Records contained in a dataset

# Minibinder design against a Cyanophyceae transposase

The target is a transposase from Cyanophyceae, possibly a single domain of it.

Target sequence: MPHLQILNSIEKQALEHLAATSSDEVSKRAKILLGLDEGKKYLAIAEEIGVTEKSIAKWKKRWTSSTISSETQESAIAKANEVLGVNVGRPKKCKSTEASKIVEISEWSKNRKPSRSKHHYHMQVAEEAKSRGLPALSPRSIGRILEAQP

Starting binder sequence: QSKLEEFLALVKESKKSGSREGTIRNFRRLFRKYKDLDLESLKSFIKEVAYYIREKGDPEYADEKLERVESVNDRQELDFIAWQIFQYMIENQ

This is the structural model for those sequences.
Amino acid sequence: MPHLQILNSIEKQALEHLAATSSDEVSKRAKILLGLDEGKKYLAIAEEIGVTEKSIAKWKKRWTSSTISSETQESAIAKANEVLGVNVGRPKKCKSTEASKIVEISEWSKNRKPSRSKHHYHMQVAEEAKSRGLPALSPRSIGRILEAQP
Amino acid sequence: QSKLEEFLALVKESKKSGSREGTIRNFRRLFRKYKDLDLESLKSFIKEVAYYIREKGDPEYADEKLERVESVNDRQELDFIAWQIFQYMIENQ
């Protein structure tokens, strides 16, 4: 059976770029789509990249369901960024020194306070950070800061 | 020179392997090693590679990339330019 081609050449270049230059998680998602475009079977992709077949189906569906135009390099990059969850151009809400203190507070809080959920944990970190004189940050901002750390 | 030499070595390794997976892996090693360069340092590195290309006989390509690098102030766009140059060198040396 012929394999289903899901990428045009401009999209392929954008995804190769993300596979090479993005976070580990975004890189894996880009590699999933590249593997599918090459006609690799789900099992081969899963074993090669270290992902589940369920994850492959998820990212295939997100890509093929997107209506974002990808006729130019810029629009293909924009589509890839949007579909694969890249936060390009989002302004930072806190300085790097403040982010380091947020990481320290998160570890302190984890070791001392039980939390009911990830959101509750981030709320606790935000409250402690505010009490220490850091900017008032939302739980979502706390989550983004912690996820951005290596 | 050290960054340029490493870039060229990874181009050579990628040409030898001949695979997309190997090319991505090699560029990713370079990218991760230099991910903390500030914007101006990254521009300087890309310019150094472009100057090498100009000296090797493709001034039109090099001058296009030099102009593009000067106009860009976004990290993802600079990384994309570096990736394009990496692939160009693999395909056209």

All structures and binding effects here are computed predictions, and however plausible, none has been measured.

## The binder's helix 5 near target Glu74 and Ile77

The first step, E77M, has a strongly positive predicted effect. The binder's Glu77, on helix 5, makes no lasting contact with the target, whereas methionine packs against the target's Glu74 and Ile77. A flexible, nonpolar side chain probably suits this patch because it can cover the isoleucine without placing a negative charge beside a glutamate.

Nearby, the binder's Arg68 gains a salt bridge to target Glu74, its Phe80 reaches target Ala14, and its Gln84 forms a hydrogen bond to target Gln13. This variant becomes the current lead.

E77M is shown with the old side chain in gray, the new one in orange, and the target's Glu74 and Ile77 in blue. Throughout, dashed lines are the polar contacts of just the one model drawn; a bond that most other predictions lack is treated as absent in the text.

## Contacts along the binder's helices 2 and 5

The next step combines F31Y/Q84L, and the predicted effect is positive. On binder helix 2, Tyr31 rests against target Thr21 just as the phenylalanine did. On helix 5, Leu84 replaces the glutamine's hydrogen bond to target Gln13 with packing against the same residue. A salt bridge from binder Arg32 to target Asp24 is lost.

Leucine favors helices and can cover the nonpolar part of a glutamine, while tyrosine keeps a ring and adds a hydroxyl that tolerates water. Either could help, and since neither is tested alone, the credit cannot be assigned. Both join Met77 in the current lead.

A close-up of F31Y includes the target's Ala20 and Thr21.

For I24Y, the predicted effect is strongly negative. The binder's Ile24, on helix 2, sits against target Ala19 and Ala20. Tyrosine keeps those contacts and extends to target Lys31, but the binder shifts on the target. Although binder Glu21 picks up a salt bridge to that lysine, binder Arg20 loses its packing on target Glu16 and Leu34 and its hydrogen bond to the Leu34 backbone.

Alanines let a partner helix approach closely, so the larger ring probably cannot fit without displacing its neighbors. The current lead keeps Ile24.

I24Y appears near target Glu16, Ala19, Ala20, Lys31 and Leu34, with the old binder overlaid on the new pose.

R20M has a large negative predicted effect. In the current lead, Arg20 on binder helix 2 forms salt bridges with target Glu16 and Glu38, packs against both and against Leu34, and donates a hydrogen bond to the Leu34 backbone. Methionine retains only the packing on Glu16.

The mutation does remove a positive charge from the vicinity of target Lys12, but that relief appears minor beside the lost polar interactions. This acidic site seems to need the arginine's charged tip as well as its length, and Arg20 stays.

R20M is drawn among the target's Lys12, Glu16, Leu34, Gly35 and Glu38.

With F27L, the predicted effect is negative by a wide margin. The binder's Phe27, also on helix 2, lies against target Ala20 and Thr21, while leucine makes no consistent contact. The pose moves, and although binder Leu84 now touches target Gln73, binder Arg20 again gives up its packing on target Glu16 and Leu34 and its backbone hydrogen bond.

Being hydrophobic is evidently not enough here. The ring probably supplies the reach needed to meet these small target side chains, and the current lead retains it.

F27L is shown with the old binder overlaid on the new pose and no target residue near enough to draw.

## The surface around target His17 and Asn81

_What you are asked to do_
Print, exactly as written, the first line of the records above and each line after it until the line with "This is the", which is printed too.

_Your response_
# Minibinder design against a Cyanophyceae transposase

The target is a transposase from Cyanophyceae, possibly a single domain of it.

Target sequence: MPHLQILNSIEKQALEHLAATSSDEVSKRAKILLGLDEGKKYLAIAEEIGVTEKSIAKWKKRWTSSTISSETQESAIAKANEVLGVNVGRPKKCKSTEASKIVEISEWSKNRKPSRSKHHYHMQVAEEAKSRGLPALSPRSIGRILEAQP

Starting binder sequence: QSKLEEFLALVKESKKSGSREGTIRNFRRLFRKYKDLDLESLKSFIKEVAYYIREKGDPEYADEKLERVESVNDRQELDFIAWQIFQYMIENQ

This is the structural model for those sequences.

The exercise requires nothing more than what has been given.